==== Records for the task

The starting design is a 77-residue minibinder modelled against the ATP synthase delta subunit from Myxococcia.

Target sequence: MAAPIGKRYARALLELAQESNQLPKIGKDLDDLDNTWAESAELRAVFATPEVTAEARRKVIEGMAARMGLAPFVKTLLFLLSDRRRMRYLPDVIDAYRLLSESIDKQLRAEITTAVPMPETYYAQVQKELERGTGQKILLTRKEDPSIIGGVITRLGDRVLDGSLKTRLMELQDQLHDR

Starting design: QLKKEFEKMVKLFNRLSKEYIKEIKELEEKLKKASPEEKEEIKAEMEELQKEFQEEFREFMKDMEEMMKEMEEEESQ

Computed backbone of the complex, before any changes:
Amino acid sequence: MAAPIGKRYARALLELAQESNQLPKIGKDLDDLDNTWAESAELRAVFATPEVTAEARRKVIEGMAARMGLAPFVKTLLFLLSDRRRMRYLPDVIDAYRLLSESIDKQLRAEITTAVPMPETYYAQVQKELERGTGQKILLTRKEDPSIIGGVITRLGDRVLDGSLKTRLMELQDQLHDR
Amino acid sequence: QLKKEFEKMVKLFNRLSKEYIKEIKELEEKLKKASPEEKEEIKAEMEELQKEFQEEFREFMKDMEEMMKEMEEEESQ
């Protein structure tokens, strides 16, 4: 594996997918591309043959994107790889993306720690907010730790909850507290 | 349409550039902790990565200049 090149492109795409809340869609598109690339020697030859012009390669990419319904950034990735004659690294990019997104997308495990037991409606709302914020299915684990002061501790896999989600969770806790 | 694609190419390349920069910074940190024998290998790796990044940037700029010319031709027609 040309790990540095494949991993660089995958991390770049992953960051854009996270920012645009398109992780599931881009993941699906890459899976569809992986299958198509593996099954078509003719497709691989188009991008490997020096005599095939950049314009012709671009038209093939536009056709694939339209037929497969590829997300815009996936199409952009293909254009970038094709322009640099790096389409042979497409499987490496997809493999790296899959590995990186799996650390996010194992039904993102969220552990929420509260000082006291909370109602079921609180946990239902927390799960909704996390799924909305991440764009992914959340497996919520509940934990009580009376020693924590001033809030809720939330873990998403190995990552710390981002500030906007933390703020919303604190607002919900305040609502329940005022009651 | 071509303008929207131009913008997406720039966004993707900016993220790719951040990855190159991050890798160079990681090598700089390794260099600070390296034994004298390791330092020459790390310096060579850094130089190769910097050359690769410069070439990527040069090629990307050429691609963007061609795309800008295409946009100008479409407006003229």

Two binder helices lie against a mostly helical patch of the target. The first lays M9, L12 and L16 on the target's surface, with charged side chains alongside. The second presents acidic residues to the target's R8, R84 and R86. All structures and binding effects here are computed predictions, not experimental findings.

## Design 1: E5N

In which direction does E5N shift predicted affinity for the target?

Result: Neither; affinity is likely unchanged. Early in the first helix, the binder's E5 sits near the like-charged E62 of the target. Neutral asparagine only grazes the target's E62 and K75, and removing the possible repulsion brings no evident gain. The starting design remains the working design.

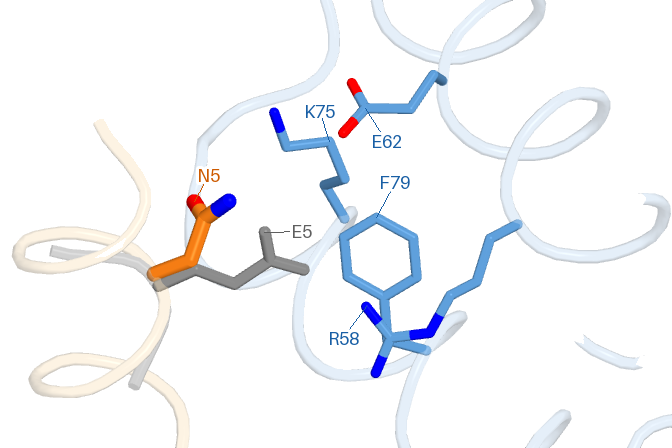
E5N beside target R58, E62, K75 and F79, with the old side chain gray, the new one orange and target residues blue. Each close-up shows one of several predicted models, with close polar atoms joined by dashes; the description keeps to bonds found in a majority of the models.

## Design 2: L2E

========

### Work to be completed
Across the entries, tally every line that contains the word "sequence" and report the sum by itself.

### Task answer
3